[DIRECTIONS FOR THIS TASK]:
Exactly as written, copy every line from the one containing "R111T and F106G" through the end of the records, with the pictures left out.

________________

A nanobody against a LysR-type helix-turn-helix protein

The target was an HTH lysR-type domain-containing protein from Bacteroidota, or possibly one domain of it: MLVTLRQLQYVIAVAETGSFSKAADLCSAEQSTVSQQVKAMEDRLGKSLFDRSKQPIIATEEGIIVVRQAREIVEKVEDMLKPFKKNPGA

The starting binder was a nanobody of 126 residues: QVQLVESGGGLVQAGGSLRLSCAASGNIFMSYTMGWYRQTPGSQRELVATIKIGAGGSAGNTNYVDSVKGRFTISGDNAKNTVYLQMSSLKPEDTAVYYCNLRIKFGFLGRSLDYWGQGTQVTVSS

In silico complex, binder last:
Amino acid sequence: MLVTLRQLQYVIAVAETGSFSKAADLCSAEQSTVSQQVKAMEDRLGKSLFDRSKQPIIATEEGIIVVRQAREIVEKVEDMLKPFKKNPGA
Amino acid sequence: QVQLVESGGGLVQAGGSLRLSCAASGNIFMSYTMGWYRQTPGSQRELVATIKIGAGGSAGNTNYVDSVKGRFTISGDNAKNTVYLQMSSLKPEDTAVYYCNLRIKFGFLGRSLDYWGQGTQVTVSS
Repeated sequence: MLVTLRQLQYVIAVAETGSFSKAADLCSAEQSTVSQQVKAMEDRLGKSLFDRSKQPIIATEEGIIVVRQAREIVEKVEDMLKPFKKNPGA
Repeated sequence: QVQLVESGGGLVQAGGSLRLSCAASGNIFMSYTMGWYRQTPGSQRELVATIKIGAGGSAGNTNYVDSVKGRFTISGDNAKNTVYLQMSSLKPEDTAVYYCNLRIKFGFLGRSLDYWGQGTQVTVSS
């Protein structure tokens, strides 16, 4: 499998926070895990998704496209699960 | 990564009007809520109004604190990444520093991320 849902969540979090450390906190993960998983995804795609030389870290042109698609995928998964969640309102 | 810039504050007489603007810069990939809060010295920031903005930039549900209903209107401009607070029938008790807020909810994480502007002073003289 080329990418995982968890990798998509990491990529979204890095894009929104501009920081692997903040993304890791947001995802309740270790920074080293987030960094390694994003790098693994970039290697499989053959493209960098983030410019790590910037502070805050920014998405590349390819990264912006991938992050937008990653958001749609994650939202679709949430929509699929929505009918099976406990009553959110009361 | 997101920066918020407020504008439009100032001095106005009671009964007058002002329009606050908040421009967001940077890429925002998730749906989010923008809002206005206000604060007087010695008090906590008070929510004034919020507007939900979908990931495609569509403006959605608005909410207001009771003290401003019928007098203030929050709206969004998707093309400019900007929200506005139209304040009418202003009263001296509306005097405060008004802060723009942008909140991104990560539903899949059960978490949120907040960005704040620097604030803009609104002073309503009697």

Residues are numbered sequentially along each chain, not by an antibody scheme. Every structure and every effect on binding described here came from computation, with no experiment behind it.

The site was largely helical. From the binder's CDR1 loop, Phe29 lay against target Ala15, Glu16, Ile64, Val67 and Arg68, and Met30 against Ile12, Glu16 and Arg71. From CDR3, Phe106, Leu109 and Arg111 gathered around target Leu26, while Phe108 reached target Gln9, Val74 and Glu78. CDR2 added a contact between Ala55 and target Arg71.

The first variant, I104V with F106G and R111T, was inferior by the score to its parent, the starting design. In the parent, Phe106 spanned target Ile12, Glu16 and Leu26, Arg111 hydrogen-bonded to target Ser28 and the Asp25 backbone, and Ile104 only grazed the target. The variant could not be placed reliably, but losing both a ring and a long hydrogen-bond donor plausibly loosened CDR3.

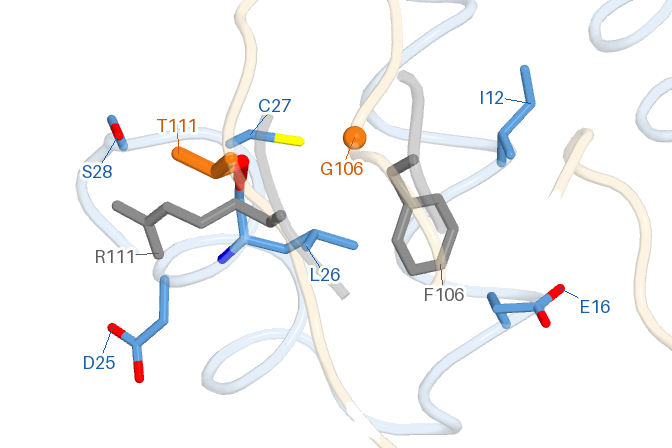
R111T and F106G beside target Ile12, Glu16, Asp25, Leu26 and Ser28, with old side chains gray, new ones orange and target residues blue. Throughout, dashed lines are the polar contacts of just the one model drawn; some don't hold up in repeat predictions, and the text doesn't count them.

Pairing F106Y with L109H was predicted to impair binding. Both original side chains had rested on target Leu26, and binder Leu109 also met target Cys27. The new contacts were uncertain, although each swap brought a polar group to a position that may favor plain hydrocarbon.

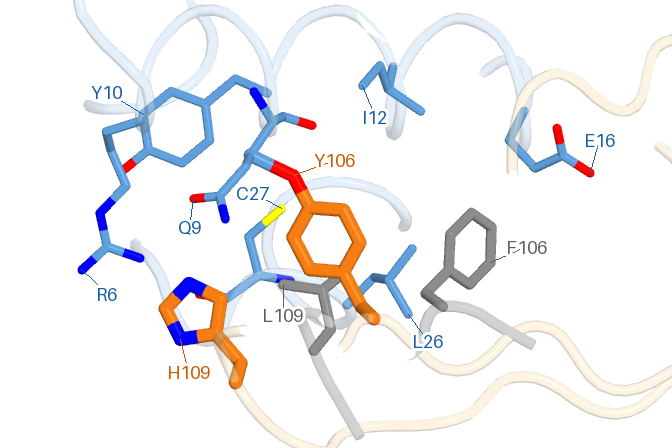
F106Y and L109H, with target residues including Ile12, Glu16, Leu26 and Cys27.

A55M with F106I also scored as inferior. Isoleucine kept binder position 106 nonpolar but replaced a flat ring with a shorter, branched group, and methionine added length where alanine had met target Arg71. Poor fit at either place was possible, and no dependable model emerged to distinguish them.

________________

[THE COMPLETED TASK]:
R111T and F106G beside target Ile12, Glu16, Asp25, Leu26 and Ser28, with old side chains gray, new ones orange and target residues blue. Throughout, dashed lines are the polar contacts of just the one model drawn; some don't hold up in repeat predictions, and the text doesn't count them.

Pairing F106Y with L109H was predicted to impair binding. Both original side chains had rested on target Leu26, and binder Leu109 also met target Cys27. The new contacts were uncertain, although each swap brought a polar group to a position that may favor plain hydrocarbon.

F106Y and L109H, with target residues including Ile12, Glu16, Leu26 and Cys27.

A55M with F106I also scored as inferior. Isoleucine kept binder position 106 nonpolar but replaced a flat ring with a shorter, branched group, and methionine added length where alanine had met target Arg71. Poor fit at either place was possible, and no dependable model emerged to distinguish them.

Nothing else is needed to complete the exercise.